As presented in Table III, serum CA19-9, CA242, CA724, CA50 and VEGF levels in patients with PC were significantly increased compared with the values of healthy controls. In addition, these diagnostic factors were higher than normal levels, except VEGF.

Serum samples from patients with PC and control patients were immuno-affinity depleted of the 14 most abundant proteins using Multiple Affinity Removal Column Human 14, and SDS-PAGE was performed to assess various serum samples in the two patient groups. As presented in Fig. 2, low abundance proteins demonstrated improved separation and exhibited higher concentrations. In addition, an increased number of low abundance proteins was observed; however, the albumin band disappeared. In the serum proteome, 251,479 spectra were obtained. Proteomics revealed 531 proteins, of which 442 were quantifiable.
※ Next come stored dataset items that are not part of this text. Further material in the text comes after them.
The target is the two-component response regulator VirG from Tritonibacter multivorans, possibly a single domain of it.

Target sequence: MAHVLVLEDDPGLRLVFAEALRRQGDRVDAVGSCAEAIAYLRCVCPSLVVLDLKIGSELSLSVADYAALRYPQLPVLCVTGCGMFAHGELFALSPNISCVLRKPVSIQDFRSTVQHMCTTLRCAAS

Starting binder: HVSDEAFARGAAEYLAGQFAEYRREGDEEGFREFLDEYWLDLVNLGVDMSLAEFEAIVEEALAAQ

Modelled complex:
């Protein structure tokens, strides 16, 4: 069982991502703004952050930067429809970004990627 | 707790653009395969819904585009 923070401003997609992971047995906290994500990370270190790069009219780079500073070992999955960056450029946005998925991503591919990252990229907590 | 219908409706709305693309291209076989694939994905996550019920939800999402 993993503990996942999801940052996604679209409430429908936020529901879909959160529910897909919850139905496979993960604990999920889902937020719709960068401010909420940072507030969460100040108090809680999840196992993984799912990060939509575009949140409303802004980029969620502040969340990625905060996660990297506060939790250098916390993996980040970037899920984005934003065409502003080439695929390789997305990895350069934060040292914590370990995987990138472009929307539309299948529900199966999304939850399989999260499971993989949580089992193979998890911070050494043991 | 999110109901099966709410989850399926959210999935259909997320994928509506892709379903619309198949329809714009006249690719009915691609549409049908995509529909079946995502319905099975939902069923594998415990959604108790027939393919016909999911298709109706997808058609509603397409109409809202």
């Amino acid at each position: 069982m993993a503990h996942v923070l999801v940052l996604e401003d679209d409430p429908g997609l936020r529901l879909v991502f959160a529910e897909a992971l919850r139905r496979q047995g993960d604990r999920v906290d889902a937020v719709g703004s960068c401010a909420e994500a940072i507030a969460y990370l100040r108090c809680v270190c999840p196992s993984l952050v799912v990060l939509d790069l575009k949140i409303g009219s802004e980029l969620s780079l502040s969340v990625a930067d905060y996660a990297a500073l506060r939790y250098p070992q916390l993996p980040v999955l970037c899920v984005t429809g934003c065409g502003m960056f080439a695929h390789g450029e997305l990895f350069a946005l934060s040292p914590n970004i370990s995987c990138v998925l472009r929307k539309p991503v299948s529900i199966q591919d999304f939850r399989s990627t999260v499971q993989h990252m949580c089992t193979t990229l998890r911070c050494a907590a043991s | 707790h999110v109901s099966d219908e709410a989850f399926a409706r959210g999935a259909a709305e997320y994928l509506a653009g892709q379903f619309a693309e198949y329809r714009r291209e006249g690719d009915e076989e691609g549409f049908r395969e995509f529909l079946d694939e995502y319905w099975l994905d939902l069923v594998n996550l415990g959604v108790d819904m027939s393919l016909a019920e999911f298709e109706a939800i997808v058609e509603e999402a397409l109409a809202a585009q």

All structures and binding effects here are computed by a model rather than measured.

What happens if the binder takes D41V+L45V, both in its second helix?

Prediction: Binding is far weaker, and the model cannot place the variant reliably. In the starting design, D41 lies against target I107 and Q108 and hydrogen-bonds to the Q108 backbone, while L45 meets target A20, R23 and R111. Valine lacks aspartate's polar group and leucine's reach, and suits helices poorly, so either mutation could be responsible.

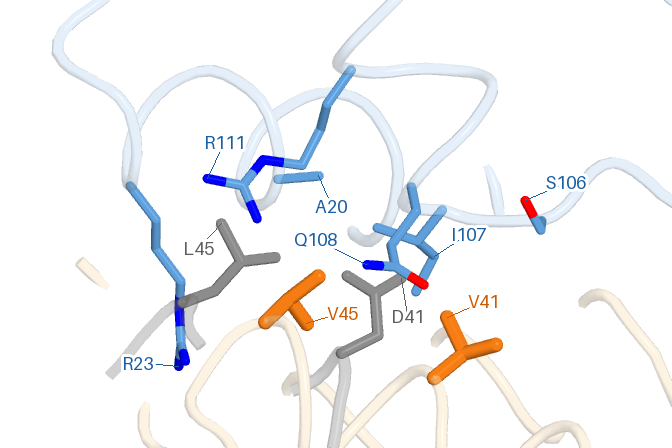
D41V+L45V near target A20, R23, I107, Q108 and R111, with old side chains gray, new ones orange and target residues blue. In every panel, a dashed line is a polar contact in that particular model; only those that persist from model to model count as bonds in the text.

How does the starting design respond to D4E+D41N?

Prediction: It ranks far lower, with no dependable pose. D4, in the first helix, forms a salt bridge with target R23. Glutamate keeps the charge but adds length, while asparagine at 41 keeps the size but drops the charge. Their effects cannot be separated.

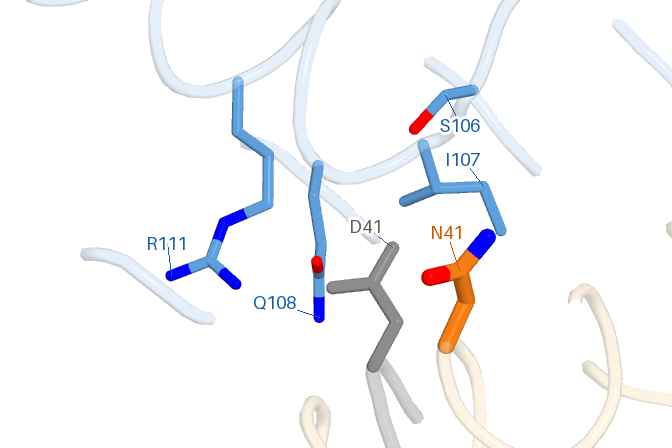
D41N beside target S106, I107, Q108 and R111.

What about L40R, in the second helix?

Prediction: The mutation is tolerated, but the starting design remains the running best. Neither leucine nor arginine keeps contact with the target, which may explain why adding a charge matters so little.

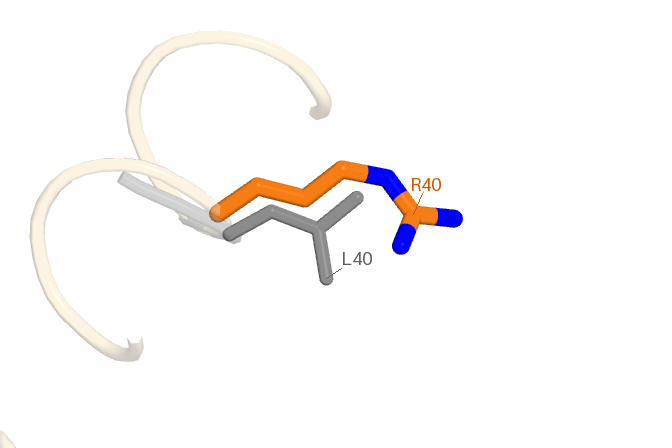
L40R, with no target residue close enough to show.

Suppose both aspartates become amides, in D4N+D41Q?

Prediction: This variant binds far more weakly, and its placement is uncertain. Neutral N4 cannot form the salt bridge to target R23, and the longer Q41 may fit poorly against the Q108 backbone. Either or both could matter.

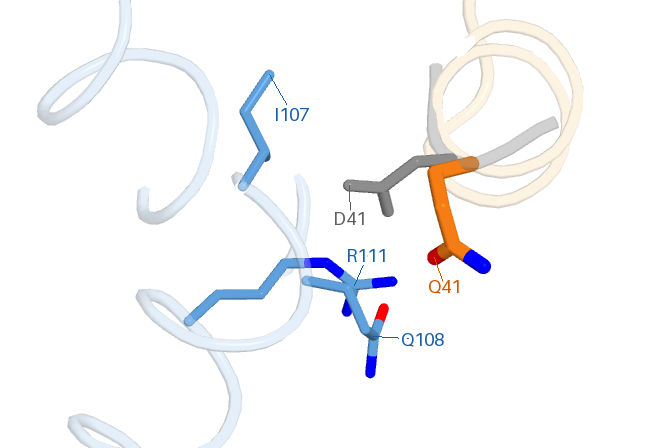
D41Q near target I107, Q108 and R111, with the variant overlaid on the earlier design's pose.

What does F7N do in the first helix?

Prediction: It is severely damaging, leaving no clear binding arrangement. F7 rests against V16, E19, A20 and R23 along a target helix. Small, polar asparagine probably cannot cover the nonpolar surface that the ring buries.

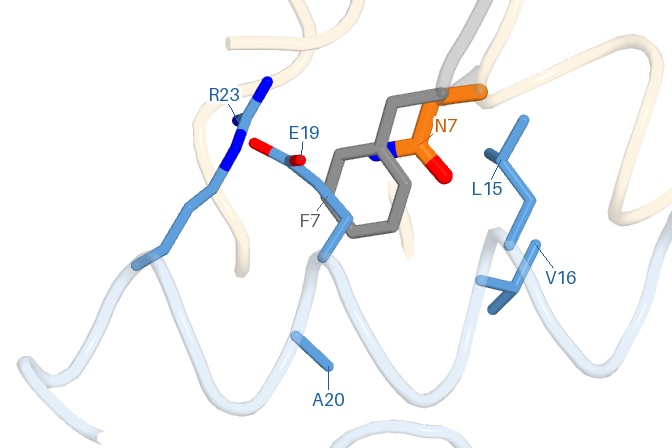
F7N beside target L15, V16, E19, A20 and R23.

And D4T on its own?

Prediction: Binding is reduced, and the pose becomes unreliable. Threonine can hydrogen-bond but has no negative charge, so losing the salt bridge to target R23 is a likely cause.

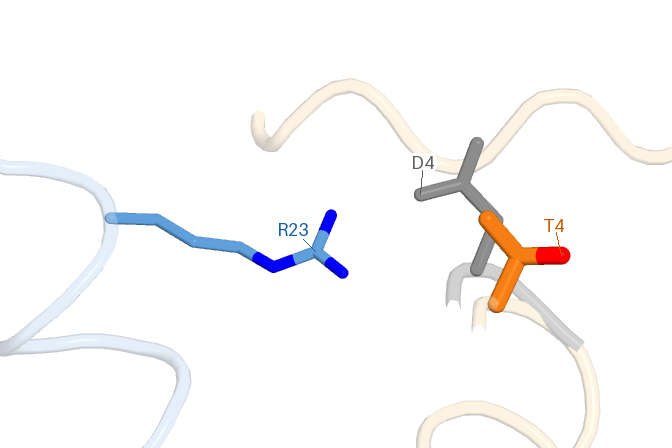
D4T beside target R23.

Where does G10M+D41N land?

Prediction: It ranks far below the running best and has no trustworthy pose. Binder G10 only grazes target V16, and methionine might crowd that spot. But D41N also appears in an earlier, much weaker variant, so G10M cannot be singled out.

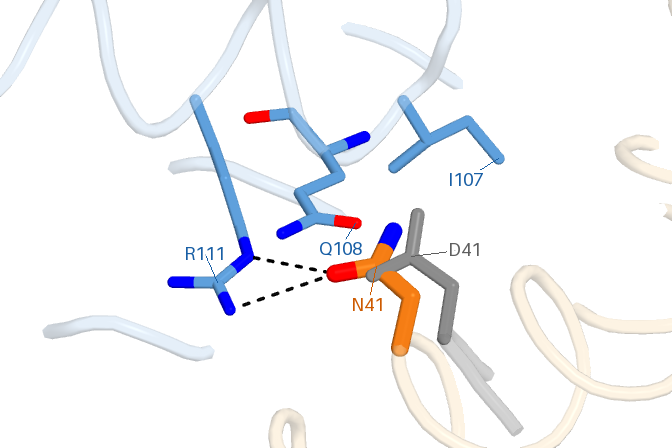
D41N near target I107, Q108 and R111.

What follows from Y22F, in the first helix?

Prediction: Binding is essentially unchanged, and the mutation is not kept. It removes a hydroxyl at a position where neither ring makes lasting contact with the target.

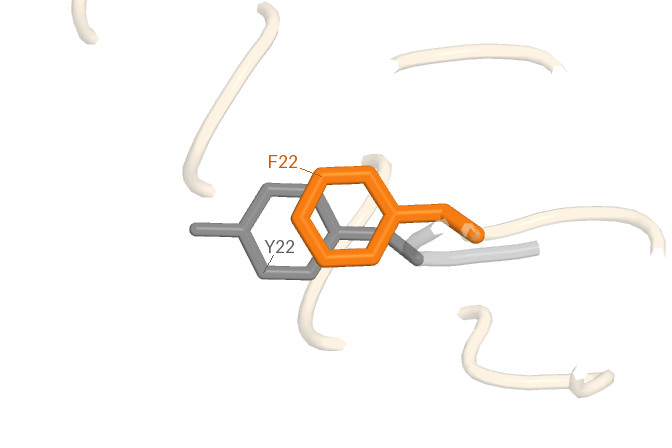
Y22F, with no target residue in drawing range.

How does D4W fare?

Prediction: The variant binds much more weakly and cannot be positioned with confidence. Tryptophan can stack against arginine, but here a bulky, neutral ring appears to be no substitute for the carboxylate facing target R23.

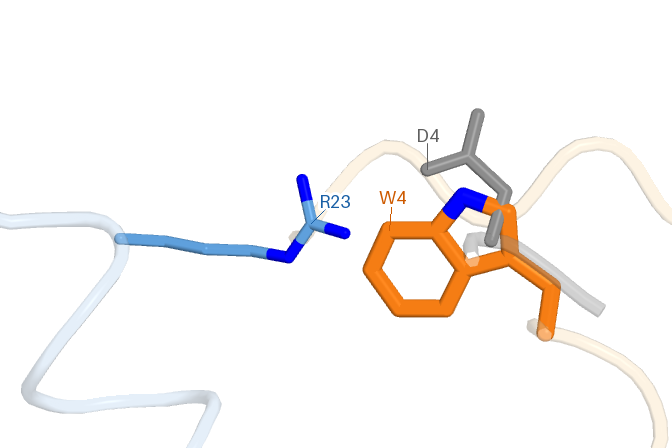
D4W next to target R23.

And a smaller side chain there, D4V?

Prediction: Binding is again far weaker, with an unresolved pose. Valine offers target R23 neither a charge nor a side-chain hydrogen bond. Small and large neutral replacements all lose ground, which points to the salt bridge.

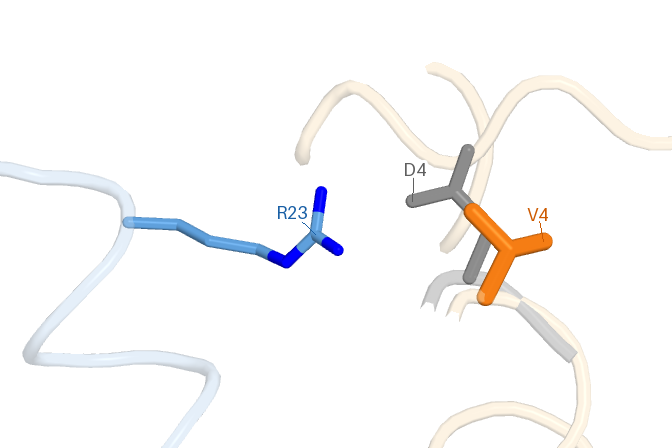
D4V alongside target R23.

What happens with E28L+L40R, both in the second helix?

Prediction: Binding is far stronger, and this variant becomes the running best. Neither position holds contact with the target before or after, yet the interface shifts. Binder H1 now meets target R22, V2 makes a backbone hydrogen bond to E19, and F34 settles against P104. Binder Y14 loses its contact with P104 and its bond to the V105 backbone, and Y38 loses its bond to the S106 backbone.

Based on the aforementioned 442 quantifiable proteins, more than two peptide segments were identified by Mascot and Scaffold. There were 76 differentially expressed proteins in samples from patients with PC compared with control specimens (Table IV). Among them, 70 proteins were downregulated, with 24 demonstrating a coordination ratio of 0.4 or more. Meanwhile, six proteins were upregulated by 2–3 fold. To comprehensively assess the biological significance of the 76 differentially expressed proteins, analysis was performed by the Panther gene classification system, which includes biology processes, cellular components, molecular functions and protein classes. Compared with the normal serum proteome database (pantherdb.org/chart/summary/pantherChart.jsp?filterLevel=1&chartType=1&listType=1&type=5&species=Homo%20sapiens), proteins associated with the extracellular matrix, receptor activity and enzyme regulator activity were upregulated in patients with PC, and those involved in the extracellular matrix accounted for 6.8% of all proteins (Fig. 3). However, proteins involved in nucleic acid binding transcription factor activity and metabolic processes were significantly downregulated.

A bioinformatics analysis of the identified differentially expressed proteins was performed using the IPA software. As presented in Fig. 4, certain pathways were significantly altered. Proteins in the coagulation system (P=4.97; ratio, 1.43×10⁻¹) and lipopolysaccharide/interleukin-1 mediated inhibition of retinoid X receptor (RXR) function (P=3.98; ratio, 4.11×10⁻²) were significantly upregulated. In comparison, liver X receptor/RXR activation (P=13.00; ratio, 1.24×10⁻¹), production of nitric oxide and reactive oxygen species in macrophages (P=9.38; ratio, 7.78×10⁻²), paxillin signaling (P=2.78; ratio, 4.95×10⁻²), and integrin signaling (P=2.14; ratio, 2.99×10⁻²) were significantly downregulated. In addition, some differentially expressed proteins were involved in cell survival, molecular translocation, viral infection and lipid efflux, revealing decreased levels. A protein interaction network analysis also revealed that certain associated proteins were upregulated or downregulated (Fig. 5).